[Opening Source data section]

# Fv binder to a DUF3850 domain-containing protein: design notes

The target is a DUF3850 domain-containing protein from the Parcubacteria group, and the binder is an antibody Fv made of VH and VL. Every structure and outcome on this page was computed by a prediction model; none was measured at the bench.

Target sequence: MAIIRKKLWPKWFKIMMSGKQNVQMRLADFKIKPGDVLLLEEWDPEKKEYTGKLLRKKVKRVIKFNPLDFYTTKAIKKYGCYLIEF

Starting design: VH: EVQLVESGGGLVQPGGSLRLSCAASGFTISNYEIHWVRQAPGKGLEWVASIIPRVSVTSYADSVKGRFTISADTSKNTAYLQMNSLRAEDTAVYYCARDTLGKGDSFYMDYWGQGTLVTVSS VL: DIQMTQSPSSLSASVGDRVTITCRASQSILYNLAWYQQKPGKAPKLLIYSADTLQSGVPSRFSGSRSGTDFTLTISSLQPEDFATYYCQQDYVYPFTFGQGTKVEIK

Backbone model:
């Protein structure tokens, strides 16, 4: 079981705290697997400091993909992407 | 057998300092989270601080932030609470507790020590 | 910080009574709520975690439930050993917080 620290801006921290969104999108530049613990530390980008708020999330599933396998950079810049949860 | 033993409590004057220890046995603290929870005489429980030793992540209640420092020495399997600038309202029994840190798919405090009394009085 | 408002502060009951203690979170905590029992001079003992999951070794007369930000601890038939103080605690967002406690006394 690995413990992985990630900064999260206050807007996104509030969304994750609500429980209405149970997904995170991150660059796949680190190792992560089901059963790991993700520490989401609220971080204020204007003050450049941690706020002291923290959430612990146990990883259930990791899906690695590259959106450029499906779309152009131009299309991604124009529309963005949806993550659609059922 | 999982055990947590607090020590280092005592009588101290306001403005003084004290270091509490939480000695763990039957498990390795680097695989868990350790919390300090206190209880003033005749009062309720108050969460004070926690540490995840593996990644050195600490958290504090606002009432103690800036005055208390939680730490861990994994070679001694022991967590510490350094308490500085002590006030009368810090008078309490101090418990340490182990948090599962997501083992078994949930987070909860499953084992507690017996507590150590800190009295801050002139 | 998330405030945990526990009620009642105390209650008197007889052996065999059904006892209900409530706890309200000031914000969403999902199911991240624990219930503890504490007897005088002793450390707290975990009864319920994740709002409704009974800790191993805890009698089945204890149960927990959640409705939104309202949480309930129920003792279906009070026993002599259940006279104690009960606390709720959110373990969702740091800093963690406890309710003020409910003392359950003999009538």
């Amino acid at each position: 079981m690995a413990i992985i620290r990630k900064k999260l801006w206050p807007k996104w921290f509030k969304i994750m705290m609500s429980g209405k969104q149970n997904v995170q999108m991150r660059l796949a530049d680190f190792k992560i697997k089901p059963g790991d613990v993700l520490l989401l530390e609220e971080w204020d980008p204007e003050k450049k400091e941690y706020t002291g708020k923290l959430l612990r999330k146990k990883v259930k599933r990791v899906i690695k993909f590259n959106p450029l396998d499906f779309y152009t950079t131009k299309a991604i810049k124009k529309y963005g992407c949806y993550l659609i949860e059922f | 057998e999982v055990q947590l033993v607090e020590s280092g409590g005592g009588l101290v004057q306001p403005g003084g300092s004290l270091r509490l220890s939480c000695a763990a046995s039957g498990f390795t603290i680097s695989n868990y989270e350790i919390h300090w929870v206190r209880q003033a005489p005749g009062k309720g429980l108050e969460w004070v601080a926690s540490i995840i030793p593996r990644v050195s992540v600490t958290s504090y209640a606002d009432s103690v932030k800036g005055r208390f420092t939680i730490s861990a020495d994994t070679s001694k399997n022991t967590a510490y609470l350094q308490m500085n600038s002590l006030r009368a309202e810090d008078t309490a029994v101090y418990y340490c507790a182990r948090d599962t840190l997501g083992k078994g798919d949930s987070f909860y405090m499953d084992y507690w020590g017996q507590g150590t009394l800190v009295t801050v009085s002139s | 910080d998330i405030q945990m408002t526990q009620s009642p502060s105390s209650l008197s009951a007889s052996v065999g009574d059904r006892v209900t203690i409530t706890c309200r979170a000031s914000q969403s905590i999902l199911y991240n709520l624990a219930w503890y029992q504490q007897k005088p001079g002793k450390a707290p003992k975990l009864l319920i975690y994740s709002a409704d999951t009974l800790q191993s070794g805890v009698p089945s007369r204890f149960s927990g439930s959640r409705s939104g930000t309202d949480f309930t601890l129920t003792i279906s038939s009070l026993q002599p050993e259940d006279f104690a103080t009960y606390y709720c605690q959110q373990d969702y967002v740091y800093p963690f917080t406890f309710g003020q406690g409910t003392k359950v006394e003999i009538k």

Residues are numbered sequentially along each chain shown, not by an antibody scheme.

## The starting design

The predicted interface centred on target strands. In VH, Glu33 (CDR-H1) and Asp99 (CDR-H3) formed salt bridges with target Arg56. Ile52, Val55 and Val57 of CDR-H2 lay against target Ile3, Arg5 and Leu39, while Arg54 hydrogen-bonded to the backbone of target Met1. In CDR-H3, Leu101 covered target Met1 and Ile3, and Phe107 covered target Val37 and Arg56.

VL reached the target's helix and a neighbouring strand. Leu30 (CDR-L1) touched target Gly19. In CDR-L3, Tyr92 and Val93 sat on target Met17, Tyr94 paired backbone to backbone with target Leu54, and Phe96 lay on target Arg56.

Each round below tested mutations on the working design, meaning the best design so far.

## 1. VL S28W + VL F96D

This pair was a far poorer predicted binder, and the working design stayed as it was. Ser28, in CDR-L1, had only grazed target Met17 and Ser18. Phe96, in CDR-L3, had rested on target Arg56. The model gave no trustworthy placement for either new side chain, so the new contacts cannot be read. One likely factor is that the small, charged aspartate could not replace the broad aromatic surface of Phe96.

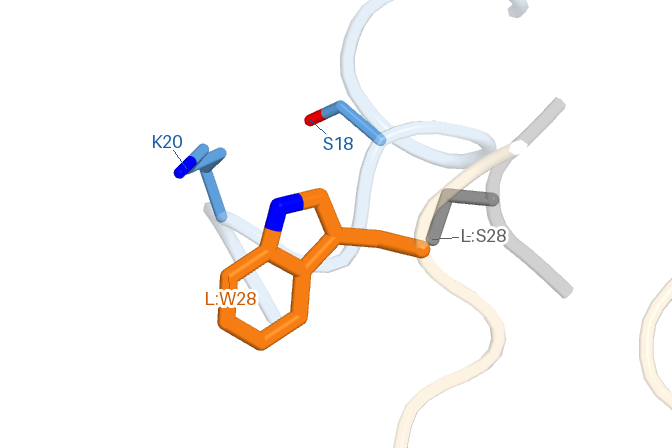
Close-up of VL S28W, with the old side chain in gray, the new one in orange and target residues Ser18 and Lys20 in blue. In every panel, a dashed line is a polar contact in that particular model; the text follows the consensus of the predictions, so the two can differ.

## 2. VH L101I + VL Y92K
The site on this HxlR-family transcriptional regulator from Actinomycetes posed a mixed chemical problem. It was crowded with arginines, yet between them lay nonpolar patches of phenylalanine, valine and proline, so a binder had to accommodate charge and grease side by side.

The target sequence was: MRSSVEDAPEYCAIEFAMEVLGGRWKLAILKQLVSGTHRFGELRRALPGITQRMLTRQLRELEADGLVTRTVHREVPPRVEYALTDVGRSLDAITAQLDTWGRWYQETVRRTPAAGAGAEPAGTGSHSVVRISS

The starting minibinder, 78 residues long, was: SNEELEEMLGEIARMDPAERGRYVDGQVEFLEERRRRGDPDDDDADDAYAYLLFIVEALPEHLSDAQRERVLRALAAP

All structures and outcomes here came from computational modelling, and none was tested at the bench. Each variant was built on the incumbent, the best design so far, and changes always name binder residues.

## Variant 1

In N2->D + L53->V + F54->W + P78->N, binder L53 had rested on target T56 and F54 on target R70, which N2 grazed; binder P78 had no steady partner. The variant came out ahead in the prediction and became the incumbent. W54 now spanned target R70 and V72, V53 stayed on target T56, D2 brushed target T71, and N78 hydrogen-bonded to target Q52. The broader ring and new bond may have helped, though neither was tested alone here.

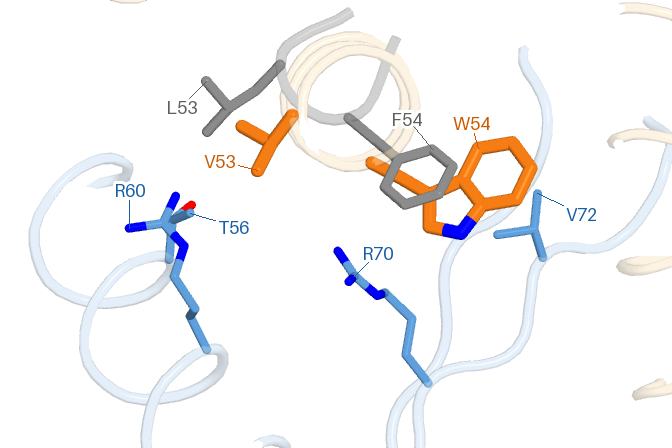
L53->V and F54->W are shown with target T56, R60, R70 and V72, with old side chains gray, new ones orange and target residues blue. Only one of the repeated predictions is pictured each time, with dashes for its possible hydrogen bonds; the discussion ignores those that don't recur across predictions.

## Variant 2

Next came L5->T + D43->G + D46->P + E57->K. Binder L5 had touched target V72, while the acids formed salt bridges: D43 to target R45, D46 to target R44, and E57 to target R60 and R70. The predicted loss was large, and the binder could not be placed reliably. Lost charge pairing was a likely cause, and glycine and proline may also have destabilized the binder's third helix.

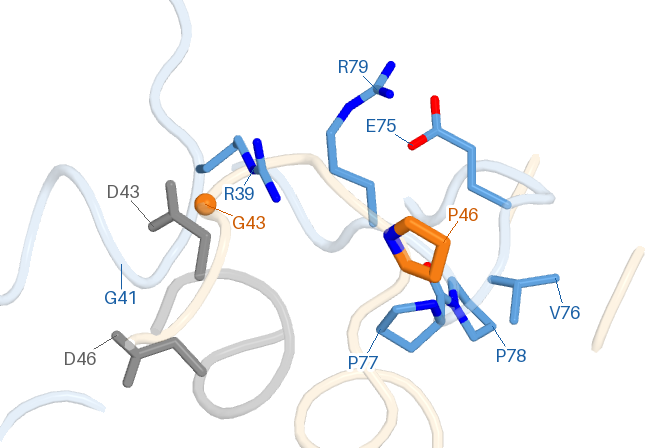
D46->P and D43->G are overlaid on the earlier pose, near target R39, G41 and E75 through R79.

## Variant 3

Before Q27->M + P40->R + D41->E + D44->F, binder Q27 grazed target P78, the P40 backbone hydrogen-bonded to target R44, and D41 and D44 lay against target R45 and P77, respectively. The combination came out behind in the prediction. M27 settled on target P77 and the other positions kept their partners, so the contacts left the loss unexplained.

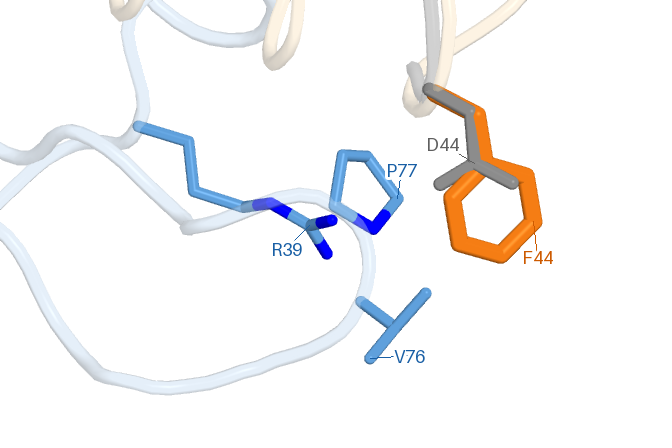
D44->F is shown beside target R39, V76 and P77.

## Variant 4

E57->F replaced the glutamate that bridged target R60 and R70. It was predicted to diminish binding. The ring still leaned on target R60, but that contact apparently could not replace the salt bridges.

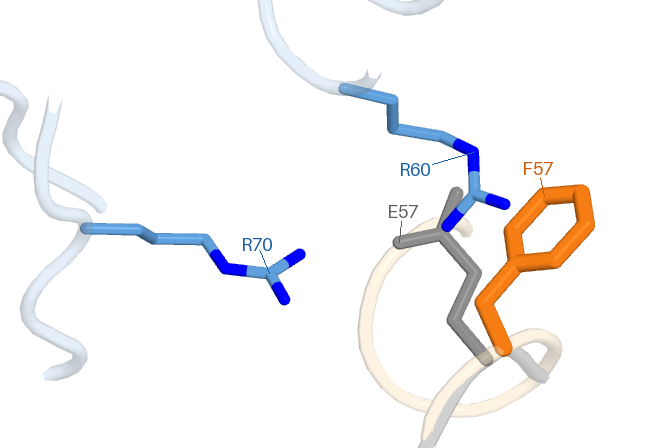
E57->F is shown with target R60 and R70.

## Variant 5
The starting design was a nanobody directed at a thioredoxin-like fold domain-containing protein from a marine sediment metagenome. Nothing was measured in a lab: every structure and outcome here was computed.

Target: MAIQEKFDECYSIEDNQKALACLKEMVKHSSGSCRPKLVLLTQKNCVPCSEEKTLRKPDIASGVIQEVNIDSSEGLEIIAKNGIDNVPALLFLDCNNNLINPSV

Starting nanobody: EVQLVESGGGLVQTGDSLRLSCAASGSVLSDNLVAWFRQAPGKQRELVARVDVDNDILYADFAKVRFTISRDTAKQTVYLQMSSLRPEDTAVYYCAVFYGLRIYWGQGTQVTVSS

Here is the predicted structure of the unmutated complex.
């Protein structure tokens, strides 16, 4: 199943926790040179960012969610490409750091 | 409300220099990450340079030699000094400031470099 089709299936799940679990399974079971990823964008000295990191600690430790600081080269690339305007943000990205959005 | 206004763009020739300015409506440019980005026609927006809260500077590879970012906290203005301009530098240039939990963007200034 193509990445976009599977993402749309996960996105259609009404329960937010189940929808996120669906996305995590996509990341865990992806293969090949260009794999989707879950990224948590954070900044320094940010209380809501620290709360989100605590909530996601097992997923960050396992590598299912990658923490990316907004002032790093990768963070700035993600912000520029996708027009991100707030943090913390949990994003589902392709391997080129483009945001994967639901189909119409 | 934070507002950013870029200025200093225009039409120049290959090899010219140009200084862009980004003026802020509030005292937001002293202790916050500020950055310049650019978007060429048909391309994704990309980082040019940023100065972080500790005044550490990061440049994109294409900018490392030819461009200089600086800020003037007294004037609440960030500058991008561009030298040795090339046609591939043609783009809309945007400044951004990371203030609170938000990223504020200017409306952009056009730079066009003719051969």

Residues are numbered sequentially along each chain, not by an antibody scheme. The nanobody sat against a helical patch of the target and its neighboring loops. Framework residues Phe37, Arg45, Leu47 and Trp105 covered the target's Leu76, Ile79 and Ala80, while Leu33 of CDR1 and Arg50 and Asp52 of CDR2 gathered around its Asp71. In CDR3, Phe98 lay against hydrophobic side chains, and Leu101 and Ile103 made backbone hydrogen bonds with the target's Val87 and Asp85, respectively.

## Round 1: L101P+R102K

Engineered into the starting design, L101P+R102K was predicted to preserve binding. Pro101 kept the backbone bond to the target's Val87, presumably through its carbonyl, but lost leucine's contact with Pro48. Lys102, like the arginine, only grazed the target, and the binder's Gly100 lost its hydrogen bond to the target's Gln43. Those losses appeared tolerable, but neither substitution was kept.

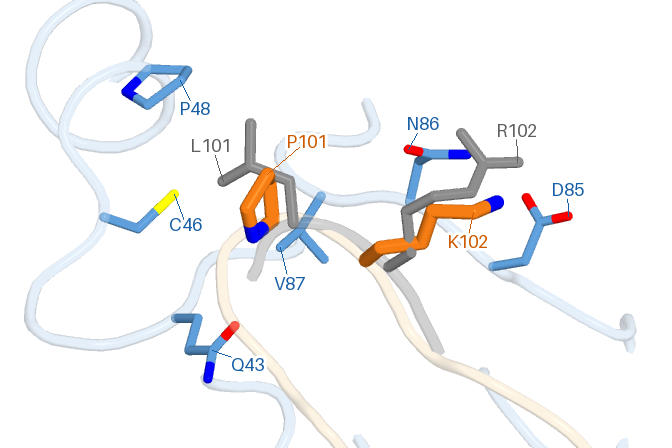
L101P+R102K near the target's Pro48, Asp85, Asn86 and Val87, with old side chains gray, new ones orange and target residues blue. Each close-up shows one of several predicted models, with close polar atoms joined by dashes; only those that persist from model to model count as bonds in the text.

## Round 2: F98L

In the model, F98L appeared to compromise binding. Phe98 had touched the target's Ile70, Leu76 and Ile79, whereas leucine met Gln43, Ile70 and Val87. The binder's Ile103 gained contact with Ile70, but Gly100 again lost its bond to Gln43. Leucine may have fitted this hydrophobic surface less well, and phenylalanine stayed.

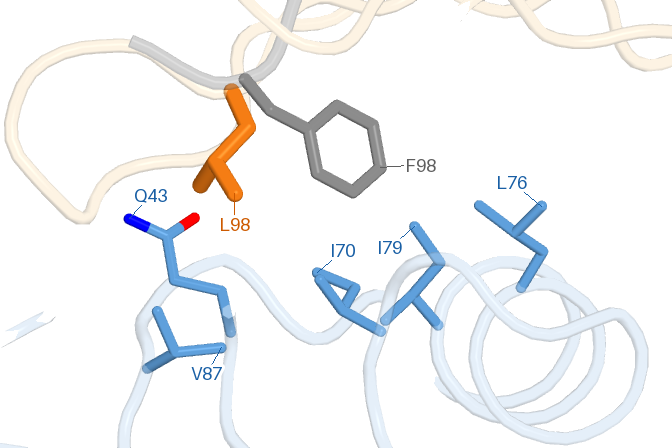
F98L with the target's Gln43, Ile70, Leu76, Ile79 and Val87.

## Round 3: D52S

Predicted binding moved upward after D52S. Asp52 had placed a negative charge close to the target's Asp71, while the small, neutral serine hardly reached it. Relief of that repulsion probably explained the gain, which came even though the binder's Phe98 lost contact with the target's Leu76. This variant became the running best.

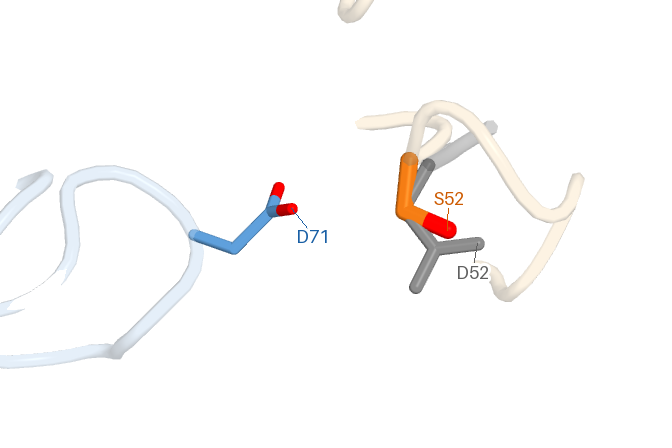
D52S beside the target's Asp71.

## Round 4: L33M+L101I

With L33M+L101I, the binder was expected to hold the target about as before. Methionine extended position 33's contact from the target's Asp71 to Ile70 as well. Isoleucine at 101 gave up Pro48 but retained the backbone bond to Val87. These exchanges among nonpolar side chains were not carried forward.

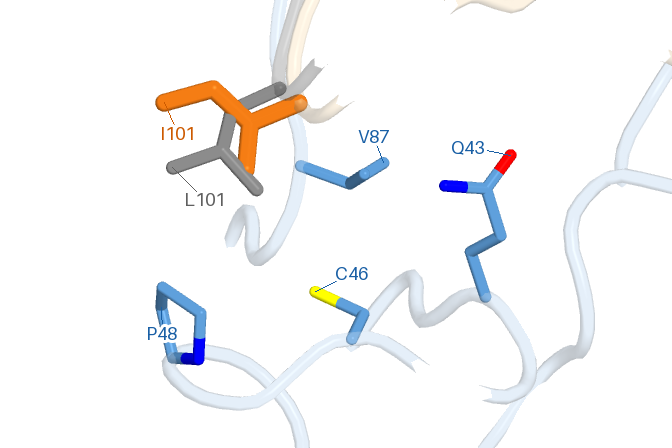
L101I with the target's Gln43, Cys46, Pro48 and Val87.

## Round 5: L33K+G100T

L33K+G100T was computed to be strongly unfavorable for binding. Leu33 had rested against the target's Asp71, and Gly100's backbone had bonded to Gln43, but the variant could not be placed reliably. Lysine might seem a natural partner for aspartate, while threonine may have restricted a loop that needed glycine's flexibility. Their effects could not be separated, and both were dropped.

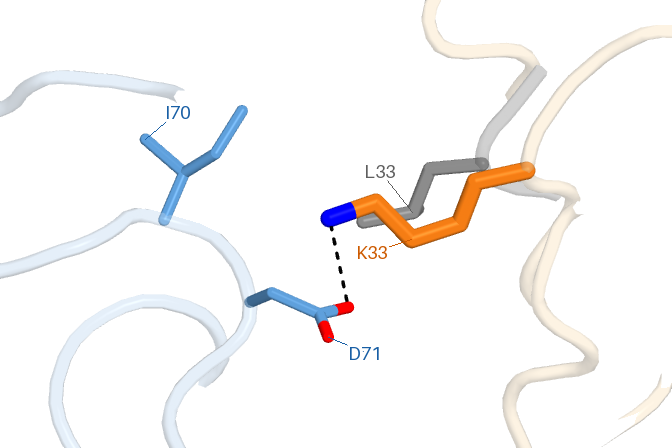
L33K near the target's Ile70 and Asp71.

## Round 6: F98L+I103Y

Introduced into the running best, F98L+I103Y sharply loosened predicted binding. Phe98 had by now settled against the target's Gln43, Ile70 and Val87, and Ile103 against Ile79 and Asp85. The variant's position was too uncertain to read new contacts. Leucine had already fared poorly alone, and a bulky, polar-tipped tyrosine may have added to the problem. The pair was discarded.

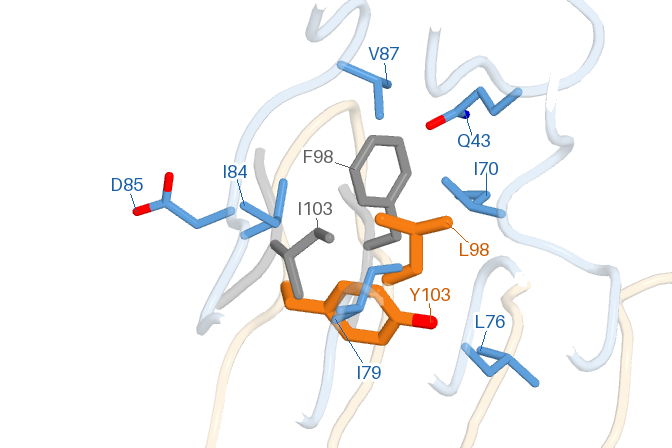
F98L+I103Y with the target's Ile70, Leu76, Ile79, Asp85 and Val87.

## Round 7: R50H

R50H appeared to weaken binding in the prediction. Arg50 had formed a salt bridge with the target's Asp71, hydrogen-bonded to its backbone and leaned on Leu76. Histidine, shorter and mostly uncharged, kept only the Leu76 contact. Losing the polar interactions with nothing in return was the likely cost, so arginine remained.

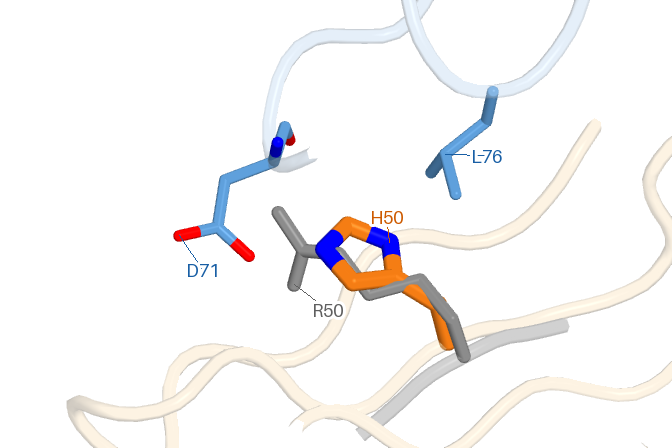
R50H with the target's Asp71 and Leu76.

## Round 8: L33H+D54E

[Closing Source data section]

The answer must be the lines above from the one containing "The target sequence" through the one containing "## Variant 4", reproduced exactly, with no pictures and nothing else.

* _Task response_
The target sequence was: MRSSVEDAPEYCAIEFAMEVLGGRWKLAILKQLVSGTHRFGELRRALPGITQRMLTRQLRELEADGLVTRTVHREVPPRVEYALTDVGRSLDAITAQLDTWGRWYQETVRRTPAAGAGAEPAGTGSHSVVRISS

The starting minibinder, 78 residues long, was: SNEELEEMLGEIARMDPAERGRYVDGQVEFLEERRRRGDPDDDDADDAYAYLLFIVEALPEHLSDAQRERVLRALAAP

All structures and outcomes here came from computational modelling, and none was tested at the bench. Each variant was built on the incumbent, the best design so far, and changes always name binder residues.

## Variant 1

In N2->D + L53->V + F54->W + P78->N, binder L53 had rested on target T56 and F54 on target R70, which N2 grazed; binder P78 had no steady partner. The variant came out ahead in the prediction and became the incumbent. W54 now spanned target R70 and V72, V53 stayed on target T56, D2 brushed target T71, and N78 hydrogen-bonded to target Q52. The broader ring and new bond may have helped, though neither was tested alone here.

L53->V and F54->W are shown with target T56, R60, R70 and V72, with old side chains gray, new ones orange and target residues blue. Only one of the repeated predictions is pictured each time, with dashes for its possible hydrogen bonds; the discussion ignores those that don't recur across predictions.

## Variant 2

Next came L5->T + D43->G + D46->P + E57->K. Binder L5 had touched target V72, while the acids formed salt bridges: D43 to target R45, D46 to target R44, and E57 to target R60 and R70. The predicted loss was large, and the binder could not be placed reliably. Lost charge pairing was a likely cause, and glycine and proline may also have destabilized the binder's third helix.

D46->P and D43->G are overlaid on the earlier pose, near target R39, G41 and E75 through R79.

## Variant 3

Before Q27->M + P40->R + D41->E + D44->F, binder Q27 grazed target P78, the P40 backbone hydrogen-bonded to target R44, and D41 and D44 lay against target R45 and P77, respectively. The combination came out behind in the prediction. M27 settled on target P77 and the other positions kept their partners, so the contacts left the loss unexplained.

D44->F is shown beside target R39, V76 and P77.

## Variant 4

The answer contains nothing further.